In the process of antibiosis, the antibiotics or metabolites produced by one organism inhibits another organism. An antibiotic is a microbial inhibitor of biological origin. Innumerable examples of antibiosis are found in soil. For example, Bacillus Species from soil produces an antifungal agent which inhibits growth of several soil fungi.

3. Competition:
Competition is a mutually detrimental interaction between individuals, populations or species. As soil, is inhabited by many different species of microorganisms, there exists an active competition among them for available nutrients and space. The limiting substrate may result in favoring one species over another. Thus, competition can be defined as “the injurious effect of one organism on another because of the removal of some resource of the environment”. This phenomenon can result in major fluctuations in the composition of the microbial population in the soil.
For example, chlamydospores of Fusarium, Oospores of Aphanomyces and conidia of Verticillium dahlae require exogenous nutrients to germinate in soil. But other fungi and soil bacteria deplete these critical nutrients required for spore germination and thereby hinder the spore germination resulting into the decrease in population.

4.Parasitism:
It is an association, in which one organism lives in or on the body of another. The parasite is dependent upon the host and lives in intimate physical contact and forms metabolic association with the host. So this is a host -parasite relationship in which one (parasite) is benefited while other (host) is adversely affected, although not necessarily killed. Parasitism is widely spread in soil communities, for example, bacteriophages (viruses which attack bacteria) are strict intracellular parasites Chytrid fungi, which parasitize algae, as well as other fungi and plants; there are many strains of fungi which are parasitic on algae, plants, animals parasitized by different organisms, earthworms are parasitized by fungi, bacteria, viruses etc.

5.Predation:
Predation is an association / exploitation in which predator organism directly feed on and kills the pray organism.
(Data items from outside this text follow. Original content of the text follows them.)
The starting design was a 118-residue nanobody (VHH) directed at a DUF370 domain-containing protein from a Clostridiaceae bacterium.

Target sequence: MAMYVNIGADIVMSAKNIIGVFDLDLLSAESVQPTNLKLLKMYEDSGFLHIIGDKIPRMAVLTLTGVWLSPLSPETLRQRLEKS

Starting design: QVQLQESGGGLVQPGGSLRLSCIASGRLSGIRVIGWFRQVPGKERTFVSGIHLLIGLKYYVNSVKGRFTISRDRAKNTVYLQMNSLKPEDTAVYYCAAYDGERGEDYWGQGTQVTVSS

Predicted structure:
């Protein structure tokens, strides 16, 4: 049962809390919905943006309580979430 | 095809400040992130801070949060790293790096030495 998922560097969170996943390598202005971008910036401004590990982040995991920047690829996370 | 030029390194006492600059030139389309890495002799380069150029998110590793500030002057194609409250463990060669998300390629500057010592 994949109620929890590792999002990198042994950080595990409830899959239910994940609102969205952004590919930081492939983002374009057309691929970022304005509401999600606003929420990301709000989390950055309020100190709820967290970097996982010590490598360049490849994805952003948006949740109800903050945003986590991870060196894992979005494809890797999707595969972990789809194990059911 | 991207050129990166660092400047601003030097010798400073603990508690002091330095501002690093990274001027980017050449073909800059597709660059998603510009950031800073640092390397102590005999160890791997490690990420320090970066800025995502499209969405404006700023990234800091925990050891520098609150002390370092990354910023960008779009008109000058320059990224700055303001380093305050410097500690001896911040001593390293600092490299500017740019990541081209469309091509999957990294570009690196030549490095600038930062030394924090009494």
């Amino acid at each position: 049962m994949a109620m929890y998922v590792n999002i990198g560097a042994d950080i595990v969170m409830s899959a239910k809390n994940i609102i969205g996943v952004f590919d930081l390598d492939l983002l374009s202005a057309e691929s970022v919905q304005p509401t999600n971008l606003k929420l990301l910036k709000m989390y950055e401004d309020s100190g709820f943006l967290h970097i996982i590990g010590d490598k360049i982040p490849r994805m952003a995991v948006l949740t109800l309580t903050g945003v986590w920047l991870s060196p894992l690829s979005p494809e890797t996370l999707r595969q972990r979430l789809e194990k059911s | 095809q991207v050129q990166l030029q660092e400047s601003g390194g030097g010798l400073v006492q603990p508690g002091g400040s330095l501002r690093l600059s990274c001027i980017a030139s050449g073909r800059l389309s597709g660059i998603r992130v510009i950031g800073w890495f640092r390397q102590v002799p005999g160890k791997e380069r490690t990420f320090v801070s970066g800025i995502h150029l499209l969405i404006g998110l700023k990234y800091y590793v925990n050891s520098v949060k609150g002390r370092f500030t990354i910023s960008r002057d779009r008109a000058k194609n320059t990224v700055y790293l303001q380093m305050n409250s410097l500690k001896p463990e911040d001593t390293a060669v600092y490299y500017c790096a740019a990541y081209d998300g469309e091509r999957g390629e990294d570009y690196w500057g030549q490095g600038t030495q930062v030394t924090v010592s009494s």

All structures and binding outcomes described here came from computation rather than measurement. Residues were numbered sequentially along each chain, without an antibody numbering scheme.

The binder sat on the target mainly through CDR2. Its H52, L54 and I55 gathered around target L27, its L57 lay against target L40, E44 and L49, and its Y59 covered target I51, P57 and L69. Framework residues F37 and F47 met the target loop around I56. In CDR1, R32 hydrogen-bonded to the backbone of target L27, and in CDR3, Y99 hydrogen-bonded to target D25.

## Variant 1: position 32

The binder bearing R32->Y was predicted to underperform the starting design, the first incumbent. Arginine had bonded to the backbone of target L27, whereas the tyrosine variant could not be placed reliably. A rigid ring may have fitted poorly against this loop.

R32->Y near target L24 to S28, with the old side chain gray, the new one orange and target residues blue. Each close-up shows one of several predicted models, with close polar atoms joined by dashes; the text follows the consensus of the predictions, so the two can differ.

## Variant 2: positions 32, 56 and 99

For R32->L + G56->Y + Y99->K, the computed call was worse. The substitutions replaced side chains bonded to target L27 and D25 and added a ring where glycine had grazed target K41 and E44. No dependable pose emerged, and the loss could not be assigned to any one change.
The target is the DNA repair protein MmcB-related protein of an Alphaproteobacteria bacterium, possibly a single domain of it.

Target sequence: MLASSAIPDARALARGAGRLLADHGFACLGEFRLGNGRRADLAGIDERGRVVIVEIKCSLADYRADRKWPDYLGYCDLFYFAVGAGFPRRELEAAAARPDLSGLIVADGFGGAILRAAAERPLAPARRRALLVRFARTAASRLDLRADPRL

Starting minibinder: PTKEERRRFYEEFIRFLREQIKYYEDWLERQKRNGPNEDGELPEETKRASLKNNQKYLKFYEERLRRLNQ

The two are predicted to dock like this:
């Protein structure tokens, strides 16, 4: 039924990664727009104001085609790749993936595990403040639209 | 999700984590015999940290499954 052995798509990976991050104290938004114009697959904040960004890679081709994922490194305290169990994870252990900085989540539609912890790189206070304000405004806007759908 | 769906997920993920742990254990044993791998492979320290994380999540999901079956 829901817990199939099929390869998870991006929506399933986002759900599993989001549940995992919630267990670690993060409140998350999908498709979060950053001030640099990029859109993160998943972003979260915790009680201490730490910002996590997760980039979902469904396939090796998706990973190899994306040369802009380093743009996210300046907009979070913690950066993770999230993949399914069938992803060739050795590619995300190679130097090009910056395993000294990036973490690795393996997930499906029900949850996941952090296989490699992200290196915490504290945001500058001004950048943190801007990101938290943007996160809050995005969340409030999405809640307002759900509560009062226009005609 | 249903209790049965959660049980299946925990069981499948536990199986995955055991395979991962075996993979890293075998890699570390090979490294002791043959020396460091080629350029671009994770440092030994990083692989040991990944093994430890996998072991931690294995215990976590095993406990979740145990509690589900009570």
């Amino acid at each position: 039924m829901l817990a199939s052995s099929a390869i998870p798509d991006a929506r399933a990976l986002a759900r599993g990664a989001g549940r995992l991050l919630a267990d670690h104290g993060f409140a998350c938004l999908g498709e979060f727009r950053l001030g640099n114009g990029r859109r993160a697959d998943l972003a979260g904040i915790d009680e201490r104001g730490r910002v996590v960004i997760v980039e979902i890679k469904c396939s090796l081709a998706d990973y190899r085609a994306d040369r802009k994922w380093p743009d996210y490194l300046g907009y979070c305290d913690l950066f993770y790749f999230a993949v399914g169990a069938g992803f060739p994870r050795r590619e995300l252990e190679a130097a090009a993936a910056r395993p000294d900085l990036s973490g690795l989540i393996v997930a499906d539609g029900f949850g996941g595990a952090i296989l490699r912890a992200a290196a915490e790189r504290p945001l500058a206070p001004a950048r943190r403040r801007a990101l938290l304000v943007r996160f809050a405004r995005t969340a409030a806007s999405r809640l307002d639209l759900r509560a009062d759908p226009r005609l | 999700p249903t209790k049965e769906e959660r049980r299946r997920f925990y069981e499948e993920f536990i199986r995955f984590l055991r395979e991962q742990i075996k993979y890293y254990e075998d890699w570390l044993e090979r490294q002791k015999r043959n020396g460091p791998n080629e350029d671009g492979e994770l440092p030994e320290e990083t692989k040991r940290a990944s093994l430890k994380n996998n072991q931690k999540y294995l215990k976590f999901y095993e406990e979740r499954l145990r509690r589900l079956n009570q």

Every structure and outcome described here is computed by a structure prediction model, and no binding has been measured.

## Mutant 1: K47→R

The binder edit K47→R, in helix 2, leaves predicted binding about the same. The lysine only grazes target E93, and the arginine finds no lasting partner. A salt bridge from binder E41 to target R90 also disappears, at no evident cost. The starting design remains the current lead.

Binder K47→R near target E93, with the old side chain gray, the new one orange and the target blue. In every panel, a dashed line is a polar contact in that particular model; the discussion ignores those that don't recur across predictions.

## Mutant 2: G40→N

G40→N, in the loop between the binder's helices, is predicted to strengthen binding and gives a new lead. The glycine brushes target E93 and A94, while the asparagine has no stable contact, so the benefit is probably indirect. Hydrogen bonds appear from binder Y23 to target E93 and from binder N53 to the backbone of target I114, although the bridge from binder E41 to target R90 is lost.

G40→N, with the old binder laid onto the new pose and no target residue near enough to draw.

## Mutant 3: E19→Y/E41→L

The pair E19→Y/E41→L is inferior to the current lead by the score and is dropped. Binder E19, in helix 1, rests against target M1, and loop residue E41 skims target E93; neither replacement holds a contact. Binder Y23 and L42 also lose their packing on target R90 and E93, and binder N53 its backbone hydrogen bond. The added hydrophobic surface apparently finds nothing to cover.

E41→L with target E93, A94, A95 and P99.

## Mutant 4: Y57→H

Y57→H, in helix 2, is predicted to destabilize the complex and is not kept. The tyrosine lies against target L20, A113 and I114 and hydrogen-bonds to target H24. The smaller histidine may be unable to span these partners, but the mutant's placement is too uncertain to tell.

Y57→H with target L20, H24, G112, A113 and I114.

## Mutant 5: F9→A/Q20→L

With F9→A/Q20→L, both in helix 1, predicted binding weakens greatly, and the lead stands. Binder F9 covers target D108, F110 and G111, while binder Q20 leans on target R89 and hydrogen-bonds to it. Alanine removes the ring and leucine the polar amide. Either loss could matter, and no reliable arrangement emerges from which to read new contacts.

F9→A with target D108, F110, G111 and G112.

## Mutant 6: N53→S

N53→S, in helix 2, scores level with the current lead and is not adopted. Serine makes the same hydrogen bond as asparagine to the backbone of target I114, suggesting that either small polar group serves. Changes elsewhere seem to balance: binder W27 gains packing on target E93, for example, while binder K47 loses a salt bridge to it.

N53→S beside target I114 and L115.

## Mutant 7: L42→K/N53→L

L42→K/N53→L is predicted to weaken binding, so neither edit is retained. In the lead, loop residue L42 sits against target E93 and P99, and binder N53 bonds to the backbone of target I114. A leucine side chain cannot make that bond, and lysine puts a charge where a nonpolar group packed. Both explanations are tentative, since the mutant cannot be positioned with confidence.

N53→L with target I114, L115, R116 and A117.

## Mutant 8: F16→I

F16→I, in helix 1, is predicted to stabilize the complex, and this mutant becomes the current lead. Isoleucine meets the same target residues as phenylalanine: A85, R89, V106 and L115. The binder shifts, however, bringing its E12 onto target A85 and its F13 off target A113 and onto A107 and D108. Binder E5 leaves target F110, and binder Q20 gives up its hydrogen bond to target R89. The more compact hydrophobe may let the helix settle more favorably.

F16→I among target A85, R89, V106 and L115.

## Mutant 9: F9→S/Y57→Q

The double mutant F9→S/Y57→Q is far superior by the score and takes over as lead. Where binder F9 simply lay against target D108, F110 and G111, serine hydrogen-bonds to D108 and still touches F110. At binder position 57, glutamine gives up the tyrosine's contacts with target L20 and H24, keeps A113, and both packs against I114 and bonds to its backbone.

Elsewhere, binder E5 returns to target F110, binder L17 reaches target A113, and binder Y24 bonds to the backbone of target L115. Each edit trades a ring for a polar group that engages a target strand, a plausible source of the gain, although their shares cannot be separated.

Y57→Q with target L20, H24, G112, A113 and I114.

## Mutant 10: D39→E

It is one of the most dramatic inter relationship among microorganisms in nature, for example, the nematophagous fungi are the best examples of predatory soil fungi. Species of Arthrobotrytis and Dactylella are known as nematode trapping fungi. Other examples of microbial predators are the protozoa and slime mold fungi which feed on the bacteria and reduce their population. The bacteriophages may also be considered as predators of bacteria.